[Avodah] Tartei d'Satrei

Micha Berger micha at aishdas.org
Mon Aug 26 17:48:02 PDT 2019


On Sun, Aug 25, 2019 at 12:55:05PM -0400, David Riceman via Avodah wrote:
> RMB:
>> Would the Sanhedrin have had two unrelated votes on halakhos where the
>> pesaqim are tightly correlated?
> 
> I looked for this over Shabbos. I didn't find anything conclusive,
> but I did find some hints. Conceptually, though, that would imply that
> the Sanhedrin can't function as a court of appeal for normal disputes,
> which seems unrealistic.
> 
> See. H. Sanhedrin 10:5.
...
> I'm guessing here that RJR's inconsistencies are correlated the the
> Rambam's ta'amim. But see Shach HM 25 SK 19:2
> http://beta.hebrewbooks.org/tursa.aspx?a=cm_x8762
> who suggests that there is a typo in the Rambam.
> 
> And see Pischei Tshuva SK 7 there who cites the Noda B'Yhuda second
> edition HM 3 (which I didn't't look up inside) confirming a psak BD
> based on two contradictory ta'amim (with the third judge advocating no
> monetary award)...
...
> And there is an issue d'orayysa for a judge to refuse to rule after
> having decided a case, so I don't see how RMB's elegant suggestion would
> be viable.

I missed the connection.

I am not talking that it's assur to rule on the same question in BD,
or even the topic I thought we were talking about -- related questions.

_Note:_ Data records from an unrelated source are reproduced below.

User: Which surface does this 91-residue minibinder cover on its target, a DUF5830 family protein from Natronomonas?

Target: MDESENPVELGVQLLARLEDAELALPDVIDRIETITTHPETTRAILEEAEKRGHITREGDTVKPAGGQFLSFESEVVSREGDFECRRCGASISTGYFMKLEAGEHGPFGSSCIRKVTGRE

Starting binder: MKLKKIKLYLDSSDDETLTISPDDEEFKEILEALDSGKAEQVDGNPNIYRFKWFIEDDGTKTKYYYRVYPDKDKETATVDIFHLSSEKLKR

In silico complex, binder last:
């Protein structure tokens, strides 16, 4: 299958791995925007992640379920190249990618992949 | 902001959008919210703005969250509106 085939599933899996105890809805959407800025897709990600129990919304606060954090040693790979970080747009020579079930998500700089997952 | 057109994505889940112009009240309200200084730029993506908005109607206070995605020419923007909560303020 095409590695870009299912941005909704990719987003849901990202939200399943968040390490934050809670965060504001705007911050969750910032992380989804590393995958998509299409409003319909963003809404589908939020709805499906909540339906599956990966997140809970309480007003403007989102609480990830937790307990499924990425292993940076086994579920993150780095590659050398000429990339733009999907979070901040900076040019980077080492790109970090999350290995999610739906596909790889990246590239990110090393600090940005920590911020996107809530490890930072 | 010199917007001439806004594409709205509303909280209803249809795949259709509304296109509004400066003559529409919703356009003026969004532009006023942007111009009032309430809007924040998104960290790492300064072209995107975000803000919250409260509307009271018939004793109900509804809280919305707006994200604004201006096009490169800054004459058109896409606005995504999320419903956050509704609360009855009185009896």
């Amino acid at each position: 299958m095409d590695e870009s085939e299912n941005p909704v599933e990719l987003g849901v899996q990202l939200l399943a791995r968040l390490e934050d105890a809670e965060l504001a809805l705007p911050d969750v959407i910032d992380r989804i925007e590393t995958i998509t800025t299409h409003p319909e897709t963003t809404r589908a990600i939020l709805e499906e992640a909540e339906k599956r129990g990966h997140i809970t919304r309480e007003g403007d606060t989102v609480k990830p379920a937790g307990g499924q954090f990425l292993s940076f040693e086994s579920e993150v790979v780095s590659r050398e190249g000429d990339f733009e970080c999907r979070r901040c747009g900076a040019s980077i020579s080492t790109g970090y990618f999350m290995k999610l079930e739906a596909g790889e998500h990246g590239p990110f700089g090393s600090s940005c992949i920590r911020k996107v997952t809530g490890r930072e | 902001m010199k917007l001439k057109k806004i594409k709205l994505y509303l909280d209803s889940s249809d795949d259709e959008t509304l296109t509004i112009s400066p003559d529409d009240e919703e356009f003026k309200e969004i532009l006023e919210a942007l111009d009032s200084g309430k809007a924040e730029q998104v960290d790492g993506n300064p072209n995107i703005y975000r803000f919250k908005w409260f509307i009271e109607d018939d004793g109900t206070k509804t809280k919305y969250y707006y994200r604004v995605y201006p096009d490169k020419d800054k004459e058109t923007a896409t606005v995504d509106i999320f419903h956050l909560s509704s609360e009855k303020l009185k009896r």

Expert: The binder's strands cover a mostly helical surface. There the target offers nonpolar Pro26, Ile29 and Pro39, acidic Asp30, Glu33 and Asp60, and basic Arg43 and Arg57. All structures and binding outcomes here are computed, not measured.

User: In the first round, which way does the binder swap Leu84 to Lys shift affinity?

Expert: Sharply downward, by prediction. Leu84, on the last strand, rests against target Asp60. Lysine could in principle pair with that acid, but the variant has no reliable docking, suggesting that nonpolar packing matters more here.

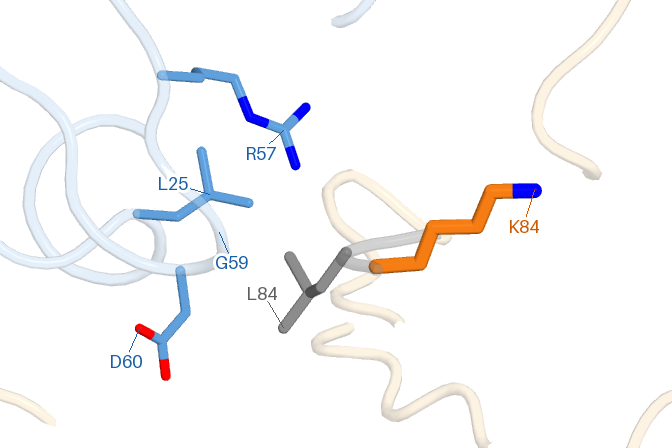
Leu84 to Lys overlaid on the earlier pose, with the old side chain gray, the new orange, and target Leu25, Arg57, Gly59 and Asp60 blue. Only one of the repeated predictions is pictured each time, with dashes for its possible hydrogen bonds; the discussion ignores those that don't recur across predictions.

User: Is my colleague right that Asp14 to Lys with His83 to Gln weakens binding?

Rather, that Sanhedrin has an obligation to find consistency. So that if
rov end up holding Y on the second question, that rov could overturn a
vote which ruled X on the first one. That you can't vote on one case
without simulatenously it being a vote on the other.

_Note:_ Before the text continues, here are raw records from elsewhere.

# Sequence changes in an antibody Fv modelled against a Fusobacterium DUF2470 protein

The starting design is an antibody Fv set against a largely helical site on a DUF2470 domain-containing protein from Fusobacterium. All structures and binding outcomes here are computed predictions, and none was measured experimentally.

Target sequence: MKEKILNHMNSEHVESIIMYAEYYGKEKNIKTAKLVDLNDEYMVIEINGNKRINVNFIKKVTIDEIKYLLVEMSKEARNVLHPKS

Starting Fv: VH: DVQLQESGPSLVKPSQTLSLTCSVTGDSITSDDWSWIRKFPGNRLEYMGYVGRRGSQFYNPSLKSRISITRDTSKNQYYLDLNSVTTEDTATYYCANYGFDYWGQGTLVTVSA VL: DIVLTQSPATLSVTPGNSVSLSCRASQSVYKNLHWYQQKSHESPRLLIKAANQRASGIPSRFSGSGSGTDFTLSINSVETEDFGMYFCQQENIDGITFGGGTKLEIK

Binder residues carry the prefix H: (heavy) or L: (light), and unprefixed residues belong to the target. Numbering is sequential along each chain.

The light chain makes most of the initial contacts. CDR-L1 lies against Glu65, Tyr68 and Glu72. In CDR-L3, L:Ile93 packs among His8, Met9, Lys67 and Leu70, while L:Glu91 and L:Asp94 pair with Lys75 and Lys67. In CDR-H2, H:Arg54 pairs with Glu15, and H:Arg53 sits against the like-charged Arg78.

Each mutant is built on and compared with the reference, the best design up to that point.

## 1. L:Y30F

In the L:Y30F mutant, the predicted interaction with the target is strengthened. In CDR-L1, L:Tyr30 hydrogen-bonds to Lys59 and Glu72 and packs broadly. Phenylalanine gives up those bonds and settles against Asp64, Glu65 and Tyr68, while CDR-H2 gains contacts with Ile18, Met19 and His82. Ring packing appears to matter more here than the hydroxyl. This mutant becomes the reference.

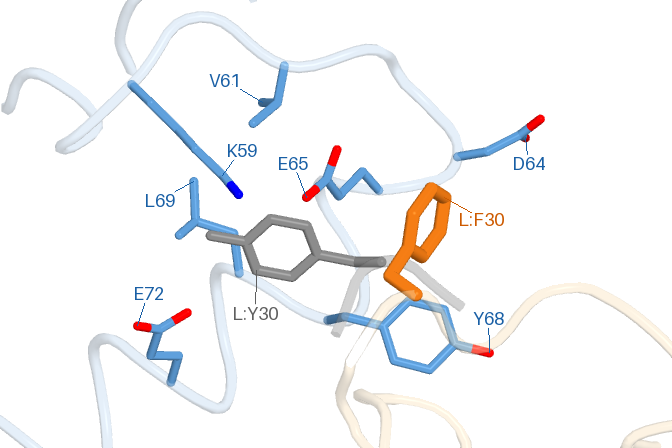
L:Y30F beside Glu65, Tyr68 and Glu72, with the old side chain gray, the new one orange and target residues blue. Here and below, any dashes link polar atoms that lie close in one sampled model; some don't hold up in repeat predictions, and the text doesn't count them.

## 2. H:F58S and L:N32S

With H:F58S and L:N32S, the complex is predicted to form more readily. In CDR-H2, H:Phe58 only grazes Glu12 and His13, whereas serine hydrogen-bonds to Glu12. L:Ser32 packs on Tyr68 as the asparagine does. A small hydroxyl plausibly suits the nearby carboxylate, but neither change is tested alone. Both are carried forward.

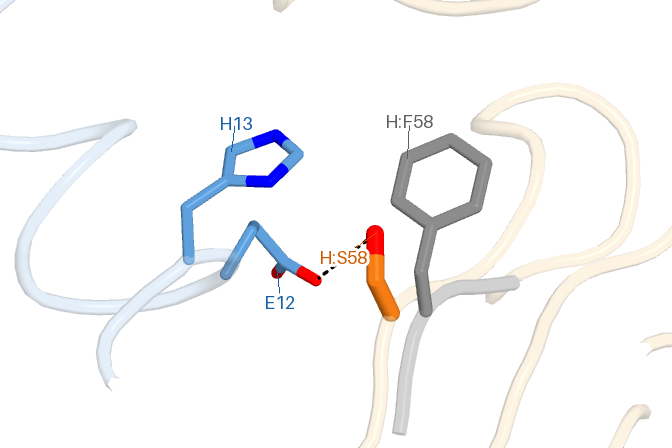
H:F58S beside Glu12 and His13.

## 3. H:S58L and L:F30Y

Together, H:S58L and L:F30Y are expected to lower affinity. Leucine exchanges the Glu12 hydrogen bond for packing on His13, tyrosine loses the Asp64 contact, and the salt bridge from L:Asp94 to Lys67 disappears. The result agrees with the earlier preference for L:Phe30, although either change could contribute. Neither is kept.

Admittedly, it's just something I made up. But I don't see the connection
you're making between my hypothesis and the case you're discussing.

In fact, that Rambam and Shakh came to mind before you wrote them --
you have brought that sugya to our attention enough times I was bound
to think of them whenever the words "Sanhedrin" and "consistency" come
up. Just letting you know, someone listens.

But...

You are jumping from having inconcsistent te'amim for a single (and
thus consistent) pesaq to allowing for two pesaqim for which no set of
consistent te'amim could exist.

And again, I am totally missing why appeals comes into this discussion.

You have to spend more time explaining; you lost me.

Tir'u baTov!
-Micha

-- 
Micha Berger                 Never must we think that the Jewish element
http://www.aishdas.org/asp   in us could exist without the human element
Author: Widen Your Tent      or vice versa.